Pour confirmation du jugement déféré, Mme [W] fait valoir qu’elle a sans motif légitime subi, à compter de 2016 des mesures disciplinaires à répétition ainsi que des brimades et accusations mensongères, dans le but d’obtenir son départ, qui ont eu impact retentissant sur son état de santé à savoir un syndrome anxiodépressif réactionnel à une souffrance au travail constaté par différents médecins.Elle en déduit que la preuve du harcèlement moral est démontré et elle réclame à ce titre une indemnité portée à 20.000 euros. Elle ajoute que la nullité du licenciement tient également au fait que la faute grave reprochée est fondée sur des faits de dénonciation du harcèlement moral, ainsi que l’a retenue la cour d’appel de céans, infirmant la décision de première instance, lui accordant à titre de provision une somme à valoir sur l’indemnité légale de licenciement.

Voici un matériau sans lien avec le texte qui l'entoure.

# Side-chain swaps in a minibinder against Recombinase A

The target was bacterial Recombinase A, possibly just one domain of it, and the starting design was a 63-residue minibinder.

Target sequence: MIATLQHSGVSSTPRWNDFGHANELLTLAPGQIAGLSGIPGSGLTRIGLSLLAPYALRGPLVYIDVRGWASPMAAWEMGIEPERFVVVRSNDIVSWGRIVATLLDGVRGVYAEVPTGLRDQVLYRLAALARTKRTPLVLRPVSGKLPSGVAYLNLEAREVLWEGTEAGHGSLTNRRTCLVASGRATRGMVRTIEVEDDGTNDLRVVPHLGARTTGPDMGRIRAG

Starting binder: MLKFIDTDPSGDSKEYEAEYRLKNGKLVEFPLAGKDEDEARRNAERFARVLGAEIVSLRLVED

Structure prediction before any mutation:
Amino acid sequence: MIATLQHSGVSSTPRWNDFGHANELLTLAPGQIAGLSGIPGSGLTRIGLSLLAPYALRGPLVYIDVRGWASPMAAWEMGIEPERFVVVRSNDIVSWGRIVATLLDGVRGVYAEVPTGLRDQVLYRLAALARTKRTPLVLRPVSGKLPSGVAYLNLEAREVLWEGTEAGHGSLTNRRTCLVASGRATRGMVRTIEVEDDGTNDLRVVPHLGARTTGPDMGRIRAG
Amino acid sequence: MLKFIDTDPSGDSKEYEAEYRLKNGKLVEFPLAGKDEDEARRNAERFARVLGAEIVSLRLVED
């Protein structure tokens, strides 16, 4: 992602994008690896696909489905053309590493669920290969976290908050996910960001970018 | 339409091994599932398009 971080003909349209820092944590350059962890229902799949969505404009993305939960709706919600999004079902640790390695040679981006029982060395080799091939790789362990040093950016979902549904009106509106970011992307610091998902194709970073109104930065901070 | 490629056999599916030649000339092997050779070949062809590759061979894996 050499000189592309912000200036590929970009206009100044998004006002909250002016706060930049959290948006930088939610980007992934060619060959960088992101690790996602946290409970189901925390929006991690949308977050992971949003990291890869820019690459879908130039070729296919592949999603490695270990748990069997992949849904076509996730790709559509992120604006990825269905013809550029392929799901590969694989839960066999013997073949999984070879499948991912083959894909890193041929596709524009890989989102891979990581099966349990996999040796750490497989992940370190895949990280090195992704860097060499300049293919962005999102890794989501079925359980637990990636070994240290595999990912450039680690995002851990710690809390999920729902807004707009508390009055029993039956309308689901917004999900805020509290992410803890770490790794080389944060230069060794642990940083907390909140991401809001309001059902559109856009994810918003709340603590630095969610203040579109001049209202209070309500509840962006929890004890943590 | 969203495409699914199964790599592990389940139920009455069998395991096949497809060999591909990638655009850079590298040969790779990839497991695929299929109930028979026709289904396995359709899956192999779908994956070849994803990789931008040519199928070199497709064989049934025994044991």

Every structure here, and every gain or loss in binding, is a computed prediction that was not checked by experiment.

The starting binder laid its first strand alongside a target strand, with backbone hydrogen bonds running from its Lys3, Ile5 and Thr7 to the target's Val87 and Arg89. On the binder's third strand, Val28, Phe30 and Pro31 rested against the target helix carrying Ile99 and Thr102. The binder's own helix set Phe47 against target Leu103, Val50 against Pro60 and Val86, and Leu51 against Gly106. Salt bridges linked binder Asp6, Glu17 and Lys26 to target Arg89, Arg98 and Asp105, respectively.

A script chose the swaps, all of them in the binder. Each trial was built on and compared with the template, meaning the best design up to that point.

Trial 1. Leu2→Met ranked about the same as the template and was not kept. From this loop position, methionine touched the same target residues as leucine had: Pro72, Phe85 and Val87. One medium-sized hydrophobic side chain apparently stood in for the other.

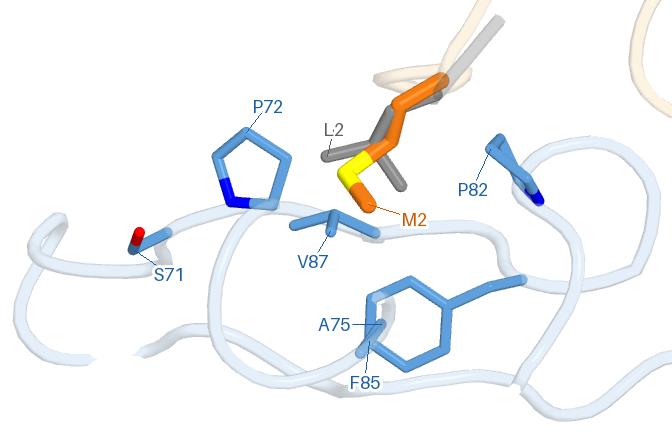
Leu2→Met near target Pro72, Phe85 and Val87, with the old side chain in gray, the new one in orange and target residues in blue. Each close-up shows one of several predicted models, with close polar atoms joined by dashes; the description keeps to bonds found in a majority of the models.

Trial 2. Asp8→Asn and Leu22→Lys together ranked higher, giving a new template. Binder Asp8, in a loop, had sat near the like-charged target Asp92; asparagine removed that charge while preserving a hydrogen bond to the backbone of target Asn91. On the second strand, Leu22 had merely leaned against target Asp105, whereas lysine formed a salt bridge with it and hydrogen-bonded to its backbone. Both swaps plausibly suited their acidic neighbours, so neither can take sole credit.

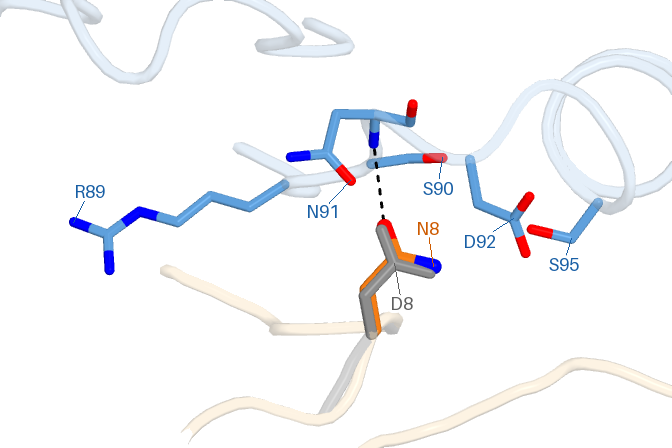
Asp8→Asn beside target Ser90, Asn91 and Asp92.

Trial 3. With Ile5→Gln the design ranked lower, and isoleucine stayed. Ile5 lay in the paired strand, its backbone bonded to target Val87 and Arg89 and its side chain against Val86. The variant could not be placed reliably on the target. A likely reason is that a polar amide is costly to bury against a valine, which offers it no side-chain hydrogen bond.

La lettre de licenciement qui fixe les limites du litige indique :

«(…) Par la présente, nous vous informons que nous avons décidé de procéder à votre licenciement pour les motifs suivants :

1)Licenciement pour faute grave : Dénonciation de mauvaise foi de faits inexacts dans une intention de nuire par des moyens frauduleux :

Sur la deuxième quinzaine d’avril 2018, nous avons été informés par Madame [X] qu’elle avait reçu un courrier de l’inspection du travail daté du 05 avril 2018, accusant réception d’un courrier qu’elle aurait elle-même adressé le 04 avril 2018. Cependant, il s’est avéré que Madame [X] n’avait jamais adressé de courrier à l’inspection du travail, laquelle lui a communiqué postérieurement le courrier dont elle était censée être l’auteur. Ce courrier adressé à l’autorité que représente l’inspection du travail, dénonce « certains faits qu’ils se passent au sein de la société [H] située [Adresse 2] aujourd’hui dirigée par Monsieur [Z] [H]» et ne fait état que de conditions de travail négatives que vous auriez directement subies par opposition aux conditions de travail très agréables dont auraient pu bénéficier les autres salariées du service.

Or, après enquête méthodique, nous avons acquis la certitude que vous êtes l’auteur et le signataire de la lettre adressée sous couvert de l’identité usurpée de Madame [X] à l’inspection du travail en date du 04 avril 2018, soit le lendemain de l’audience qui s’est tenue devant le TASS d'[Localité 4] le 03 avril 2018 et à l’occasion de laquelle il a été clairement évoqué le fait que toute décision de justice ne peut impacter l’entreprise [H], la décision de refus de reconnaître votre accident du travail que vous avez déclaré le 04 mai 2016, selon notification de la décision de la CPAM du 15 septembre 2016 excluant la responsabilité de l’entreprise, cette décision nous étant en tout état de cause, opposable.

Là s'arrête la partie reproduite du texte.